What is mortgage insurance?

Before buying an automobile on a complete loan there are certain things you should consider, things like; what if I got involved in an accident and this automobile got destroyed, will I be able to pay the dealer his money?, What if I failed to pay the dealer his money?.
To solve this problem of uncertainty, you need mortgage insurance.

what is mortgage insurance

Mortgage insurance is the portion of your monthly loan payment that goes to the lender to protect them in the event of a default on the loan.
Mortgage insurance doesn’t protect you in anyway, it protects the lender in case you stop making your loan payments https://howtodiscuss.com/t/payment/15385. for some reasons. It ensures that your lender gets paid. It protects the lender’s loan.

Summary
Mortgage insurance is the portion of your monthly loan payment that goes to the lender to protect them in the event of a default on the loan.

Why mortgage insurance

The reason why lenders https://howtodiscuss.com/t/lender/7395. wants mortgage insurance is to ensure that they get their loan back in case something happened and you couldn’t make the payment.
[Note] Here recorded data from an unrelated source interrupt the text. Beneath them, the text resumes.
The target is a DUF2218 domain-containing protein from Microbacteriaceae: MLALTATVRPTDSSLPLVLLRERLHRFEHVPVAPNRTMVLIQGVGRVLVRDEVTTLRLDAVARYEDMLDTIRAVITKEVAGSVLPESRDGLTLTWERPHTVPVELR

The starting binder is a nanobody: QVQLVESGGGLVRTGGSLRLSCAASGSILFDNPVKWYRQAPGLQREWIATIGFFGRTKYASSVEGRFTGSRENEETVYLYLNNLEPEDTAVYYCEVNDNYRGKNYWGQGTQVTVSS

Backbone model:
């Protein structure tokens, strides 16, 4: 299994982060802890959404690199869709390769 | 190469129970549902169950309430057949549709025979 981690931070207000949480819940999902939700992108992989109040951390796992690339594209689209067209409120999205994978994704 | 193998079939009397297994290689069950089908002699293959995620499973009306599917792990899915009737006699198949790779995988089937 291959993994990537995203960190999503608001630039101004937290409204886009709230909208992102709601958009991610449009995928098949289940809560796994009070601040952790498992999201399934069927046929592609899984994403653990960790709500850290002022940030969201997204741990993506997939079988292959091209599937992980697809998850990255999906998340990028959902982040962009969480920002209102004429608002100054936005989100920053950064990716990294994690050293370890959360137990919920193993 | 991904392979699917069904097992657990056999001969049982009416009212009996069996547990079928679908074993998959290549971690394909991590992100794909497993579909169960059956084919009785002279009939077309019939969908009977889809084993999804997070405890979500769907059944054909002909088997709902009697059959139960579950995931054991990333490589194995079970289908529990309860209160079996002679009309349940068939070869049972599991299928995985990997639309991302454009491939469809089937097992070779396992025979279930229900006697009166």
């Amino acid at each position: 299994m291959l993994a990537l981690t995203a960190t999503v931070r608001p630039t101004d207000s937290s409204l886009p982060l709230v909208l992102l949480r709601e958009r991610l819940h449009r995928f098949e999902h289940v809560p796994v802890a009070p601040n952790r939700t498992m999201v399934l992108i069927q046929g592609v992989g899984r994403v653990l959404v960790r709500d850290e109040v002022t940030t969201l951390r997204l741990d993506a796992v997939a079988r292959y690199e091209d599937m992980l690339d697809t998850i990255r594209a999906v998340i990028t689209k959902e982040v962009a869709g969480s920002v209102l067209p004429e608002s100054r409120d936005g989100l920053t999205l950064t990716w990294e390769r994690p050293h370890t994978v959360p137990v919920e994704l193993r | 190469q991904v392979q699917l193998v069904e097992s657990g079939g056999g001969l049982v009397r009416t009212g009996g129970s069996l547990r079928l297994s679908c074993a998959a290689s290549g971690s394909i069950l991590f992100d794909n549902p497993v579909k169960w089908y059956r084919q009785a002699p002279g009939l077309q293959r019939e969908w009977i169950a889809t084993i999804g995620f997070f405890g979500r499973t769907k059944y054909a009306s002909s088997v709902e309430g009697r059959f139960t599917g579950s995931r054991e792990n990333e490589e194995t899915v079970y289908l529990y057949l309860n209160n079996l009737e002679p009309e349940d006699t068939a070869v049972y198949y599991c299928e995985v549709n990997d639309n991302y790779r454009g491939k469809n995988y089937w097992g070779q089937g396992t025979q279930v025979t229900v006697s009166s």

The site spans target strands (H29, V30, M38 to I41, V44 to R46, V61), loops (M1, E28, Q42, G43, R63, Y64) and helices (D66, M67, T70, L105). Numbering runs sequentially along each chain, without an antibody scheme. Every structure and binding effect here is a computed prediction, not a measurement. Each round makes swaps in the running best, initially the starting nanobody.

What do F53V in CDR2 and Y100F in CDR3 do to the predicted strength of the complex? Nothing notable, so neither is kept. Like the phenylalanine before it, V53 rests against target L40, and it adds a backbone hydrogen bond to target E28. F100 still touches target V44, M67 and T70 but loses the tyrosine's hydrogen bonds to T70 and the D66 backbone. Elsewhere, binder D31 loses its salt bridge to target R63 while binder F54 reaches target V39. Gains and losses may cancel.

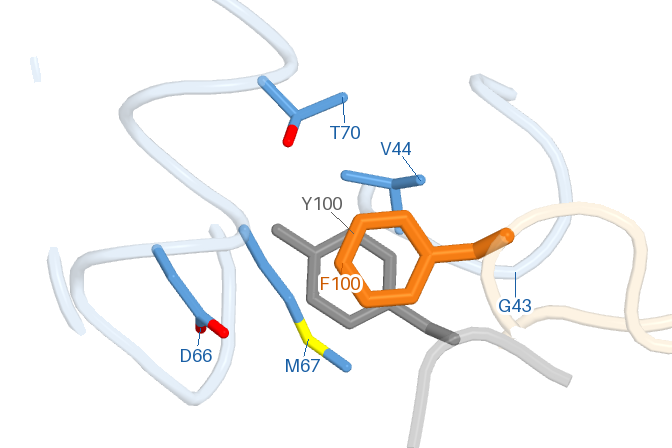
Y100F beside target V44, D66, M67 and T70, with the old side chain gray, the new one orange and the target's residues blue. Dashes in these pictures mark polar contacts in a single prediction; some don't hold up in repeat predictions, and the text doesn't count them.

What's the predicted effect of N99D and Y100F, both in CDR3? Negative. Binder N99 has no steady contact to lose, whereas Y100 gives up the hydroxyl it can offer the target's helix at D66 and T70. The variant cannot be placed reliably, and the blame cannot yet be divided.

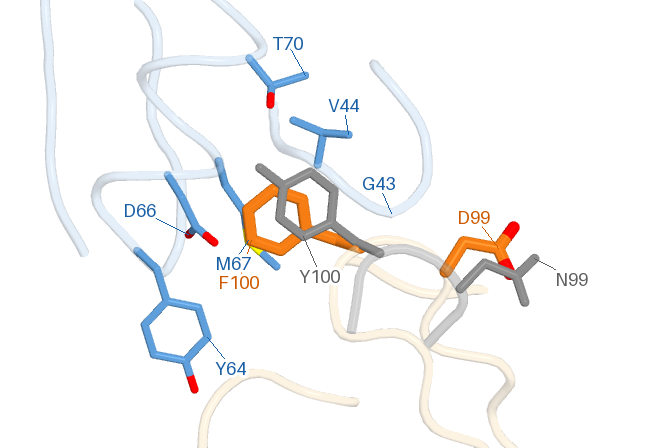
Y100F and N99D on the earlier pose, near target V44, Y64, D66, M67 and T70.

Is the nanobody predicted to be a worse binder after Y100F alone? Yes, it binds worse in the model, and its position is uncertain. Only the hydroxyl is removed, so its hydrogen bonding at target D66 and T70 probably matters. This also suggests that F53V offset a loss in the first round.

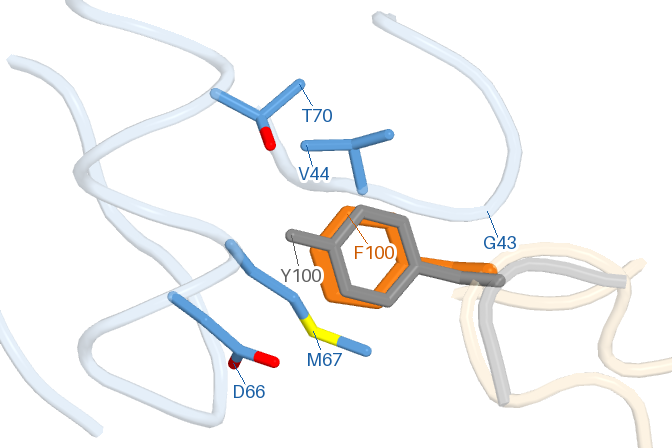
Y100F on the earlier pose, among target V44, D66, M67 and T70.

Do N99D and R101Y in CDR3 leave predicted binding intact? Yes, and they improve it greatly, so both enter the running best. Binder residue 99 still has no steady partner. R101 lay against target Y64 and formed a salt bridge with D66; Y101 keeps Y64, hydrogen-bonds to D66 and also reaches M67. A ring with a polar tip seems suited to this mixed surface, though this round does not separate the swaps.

What are the modalities for mortgage insurance

How much you pay monthly on mortgage insurance is dependent on your premium https://howtodiscuss.com/t/insurance-premium/11844. Your premium is the probability of something going wrong. The higher this probability (premium) the higher the percentage will pay monthly or annually and if you have a high credit https://howtodiscuss.com/t/credit/6710. the percentage How to Calculate Percentage. you’ll pay monthly I likely to be higher

Summary
How much you pay monthly on mortgage insurance is dependent on your premium.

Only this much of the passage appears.